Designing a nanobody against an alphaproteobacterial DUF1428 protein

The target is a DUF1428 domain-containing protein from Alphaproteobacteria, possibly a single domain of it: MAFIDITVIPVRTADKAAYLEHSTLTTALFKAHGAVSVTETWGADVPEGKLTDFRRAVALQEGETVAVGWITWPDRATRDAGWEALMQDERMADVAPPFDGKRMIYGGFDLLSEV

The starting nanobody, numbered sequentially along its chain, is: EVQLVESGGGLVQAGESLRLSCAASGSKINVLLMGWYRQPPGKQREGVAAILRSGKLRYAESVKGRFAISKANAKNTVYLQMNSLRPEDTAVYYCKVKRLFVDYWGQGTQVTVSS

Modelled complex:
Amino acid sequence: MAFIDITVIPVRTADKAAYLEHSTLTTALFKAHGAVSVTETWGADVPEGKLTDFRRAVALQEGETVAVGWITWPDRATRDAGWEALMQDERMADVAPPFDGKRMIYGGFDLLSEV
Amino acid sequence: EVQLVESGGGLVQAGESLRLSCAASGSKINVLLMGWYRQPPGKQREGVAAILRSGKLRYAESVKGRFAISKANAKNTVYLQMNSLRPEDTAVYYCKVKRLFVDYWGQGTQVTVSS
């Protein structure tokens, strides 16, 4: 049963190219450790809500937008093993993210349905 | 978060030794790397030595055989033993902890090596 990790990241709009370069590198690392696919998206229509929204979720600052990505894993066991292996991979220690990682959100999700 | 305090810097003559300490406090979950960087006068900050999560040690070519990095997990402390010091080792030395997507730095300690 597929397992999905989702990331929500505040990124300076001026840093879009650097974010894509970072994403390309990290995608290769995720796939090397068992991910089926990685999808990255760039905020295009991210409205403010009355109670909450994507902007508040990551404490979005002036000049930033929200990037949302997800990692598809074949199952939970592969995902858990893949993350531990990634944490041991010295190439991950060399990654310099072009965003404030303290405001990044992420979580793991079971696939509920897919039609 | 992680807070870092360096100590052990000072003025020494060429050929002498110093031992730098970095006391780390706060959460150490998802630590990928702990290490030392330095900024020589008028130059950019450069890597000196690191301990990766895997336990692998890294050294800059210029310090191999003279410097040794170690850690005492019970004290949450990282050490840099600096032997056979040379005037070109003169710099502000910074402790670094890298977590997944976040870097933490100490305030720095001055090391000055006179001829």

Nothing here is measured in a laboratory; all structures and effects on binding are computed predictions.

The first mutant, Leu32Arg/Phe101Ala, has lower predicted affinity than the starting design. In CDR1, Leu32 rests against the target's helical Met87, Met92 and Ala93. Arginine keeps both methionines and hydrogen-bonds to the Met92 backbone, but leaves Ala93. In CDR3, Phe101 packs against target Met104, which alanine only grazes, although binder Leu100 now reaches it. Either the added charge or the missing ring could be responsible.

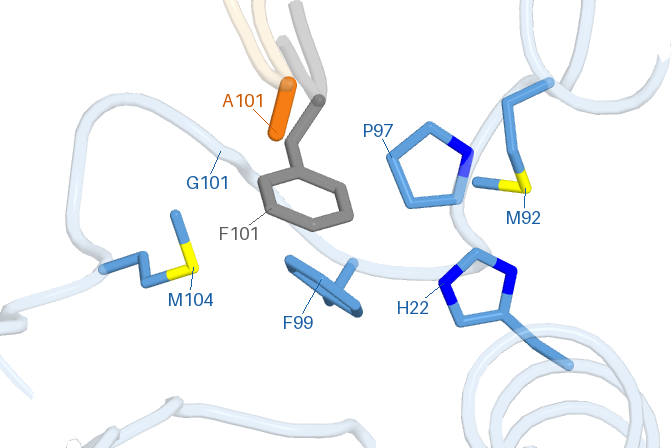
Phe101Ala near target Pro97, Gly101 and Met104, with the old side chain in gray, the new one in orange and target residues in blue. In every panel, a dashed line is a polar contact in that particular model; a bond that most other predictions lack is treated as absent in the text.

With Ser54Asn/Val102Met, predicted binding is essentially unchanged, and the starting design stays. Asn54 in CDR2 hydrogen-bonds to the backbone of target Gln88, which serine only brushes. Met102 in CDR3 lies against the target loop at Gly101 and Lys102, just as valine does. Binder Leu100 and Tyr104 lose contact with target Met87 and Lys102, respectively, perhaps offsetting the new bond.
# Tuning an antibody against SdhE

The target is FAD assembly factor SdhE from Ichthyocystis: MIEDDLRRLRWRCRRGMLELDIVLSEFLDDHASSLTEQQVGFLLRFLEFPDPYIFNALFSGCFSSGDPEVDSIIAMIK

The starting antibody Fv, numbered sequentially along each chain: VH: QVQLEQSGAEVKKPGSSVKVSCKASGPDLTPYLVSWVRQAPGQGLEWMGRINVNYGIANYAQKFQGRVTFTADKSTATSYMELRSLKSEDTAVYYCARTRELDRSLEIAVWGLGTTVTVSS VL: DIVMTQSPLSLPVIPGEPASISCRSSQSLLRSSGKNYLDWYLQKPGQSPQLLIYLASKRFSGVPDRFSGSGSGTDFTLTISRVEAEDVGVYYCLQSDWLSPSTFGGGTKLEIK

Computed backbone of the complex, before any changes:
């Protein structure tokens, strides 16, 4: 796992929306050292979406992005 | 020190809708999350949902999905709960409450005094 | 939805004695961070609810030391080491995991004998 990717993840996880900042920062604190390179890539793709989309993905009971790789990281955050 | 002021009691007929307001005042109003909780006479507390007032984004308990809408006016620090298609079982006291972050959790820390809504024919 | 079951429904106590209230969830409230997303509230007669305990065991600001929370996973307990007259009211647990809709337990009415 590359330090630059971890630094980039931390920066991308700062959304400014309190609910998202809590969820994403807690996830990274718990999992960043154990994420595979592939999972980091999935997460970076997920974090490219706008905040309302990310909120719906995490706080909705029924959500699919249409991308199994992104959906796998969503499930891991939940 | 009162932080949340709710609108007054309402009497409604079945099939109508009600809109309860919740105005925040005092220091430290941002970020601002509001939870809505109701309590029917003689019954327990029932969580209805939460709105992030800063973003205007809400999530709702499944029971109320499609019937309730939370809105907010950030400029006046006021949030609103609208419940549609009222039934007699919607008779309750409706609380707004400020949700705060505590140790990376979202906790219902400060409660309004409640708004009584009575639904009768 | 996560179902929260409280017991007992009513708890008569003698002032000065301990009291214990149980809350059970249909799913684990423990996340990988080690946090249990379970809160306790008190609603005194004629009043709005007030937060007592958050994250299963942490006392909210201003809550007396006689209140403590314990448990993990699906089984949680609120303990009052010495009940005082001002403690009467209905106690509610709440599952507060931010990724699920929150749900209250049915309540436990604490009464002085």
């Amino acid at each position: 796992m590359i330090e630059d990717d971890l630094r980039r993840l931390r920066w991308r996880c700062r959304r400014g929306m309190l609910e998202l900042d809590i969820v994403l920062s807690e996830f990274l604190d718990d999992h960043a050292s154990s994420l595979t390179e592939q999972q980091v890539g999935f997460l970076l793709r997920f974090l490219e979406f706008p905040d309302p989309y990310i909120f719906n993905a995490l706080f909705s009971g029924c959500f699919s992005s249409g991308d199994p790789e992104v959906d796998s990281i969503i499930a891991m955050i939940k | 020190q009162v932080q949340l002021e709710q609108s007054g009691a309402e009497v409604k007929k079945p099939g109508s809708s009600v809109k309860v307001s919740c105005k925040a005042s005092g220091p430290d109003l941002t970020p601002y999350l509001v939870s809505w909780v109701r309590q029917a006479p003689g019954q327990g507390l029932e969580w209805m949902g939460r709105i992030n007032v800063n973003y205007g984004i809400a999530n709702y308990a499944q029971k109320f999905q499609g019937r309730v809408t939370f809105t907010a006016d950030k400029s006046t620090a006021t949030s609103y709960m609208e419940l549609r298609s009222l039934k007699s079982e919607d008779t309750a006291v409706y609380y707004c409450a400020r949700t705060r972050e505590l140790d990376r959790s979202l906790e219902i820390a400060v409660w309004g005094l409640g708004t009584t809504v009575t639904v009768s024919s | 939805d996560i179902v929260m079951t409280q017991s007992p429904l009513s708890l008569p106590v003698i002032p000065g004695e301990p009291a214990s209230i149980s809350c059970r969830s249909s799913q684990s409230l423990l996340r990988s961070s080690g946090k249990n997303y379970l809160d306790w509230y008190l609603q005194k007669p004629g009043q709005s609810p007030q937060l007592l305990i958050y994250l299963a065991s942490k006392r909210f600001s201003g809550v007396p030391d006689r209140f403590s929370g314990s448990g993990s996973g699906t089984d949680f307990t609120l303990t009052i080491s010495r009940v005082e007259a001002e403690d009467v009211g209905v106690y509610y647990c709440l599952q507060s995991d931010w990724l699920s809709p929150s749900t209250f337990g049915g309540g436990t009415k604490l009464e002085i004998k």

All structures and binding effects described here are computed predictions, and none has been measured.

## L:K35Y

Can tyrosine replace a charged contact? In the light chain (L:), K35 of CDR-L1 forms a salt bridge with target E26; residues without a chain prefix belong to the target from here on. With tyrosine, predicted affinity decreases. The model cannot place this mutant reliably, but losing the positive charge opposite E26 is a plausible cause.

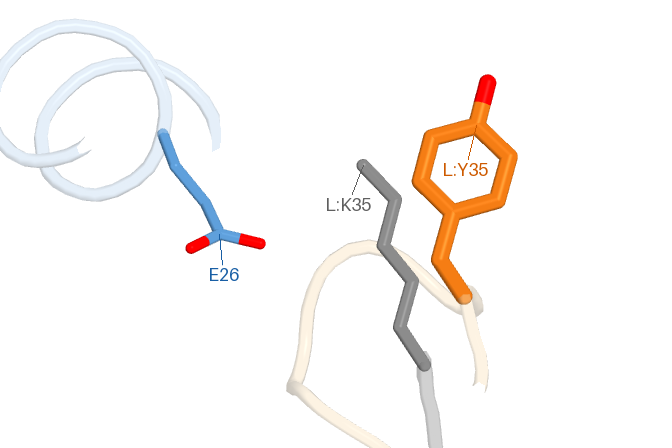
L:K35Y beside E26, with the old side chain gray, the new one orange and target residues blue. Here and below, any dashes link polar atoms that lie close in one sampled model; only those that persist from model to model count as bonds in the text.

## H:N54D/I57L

* * * * *

* **EXERCISE PROMPT**
Scan the listing for the word "from". Copy every line in which it appears.

* **RESULT BELOW**
The target is a DUF1428 domain-containing protein from Alphaproteobacteria, possibly a single domain of it: MAFIDITVIPVRTADKAAYLEHSTLTTALFKAHGAVSVTETWGADVPEGKLTDFRRAVALQEGETVAVGWITWPDRATRDAGWEALMQDERMADVAPPFDGKRMIYGGFDLLSEV
The target is FAD assembly factor SdhE from Ichthyocystis: MIEDDLRRLRWRCRRGMLELDIVLSEFLDDHASSLTEQQVGFLLRFLEFPDPYIFNALFSGCFSSGDPEVDSIIAMIK
Can tyrosine replace a charged contact? In the light chain (L:), K35 of CDR-L1 forms a salt bridge with target E26; residues without a chain prefix belong to the target from here on. With tyrosine, predicted affinity decreases. The model cannot place this mutant reliably, but losing the positive charge opposite E26 is a plausible cause.
L:K35Y beside E26, with the old side chain gray, the new one orange and target residues blue. Here and below, any dashes link polar atoms that lie close in one sampled model; only those that persist from model to model count as bonds in the text.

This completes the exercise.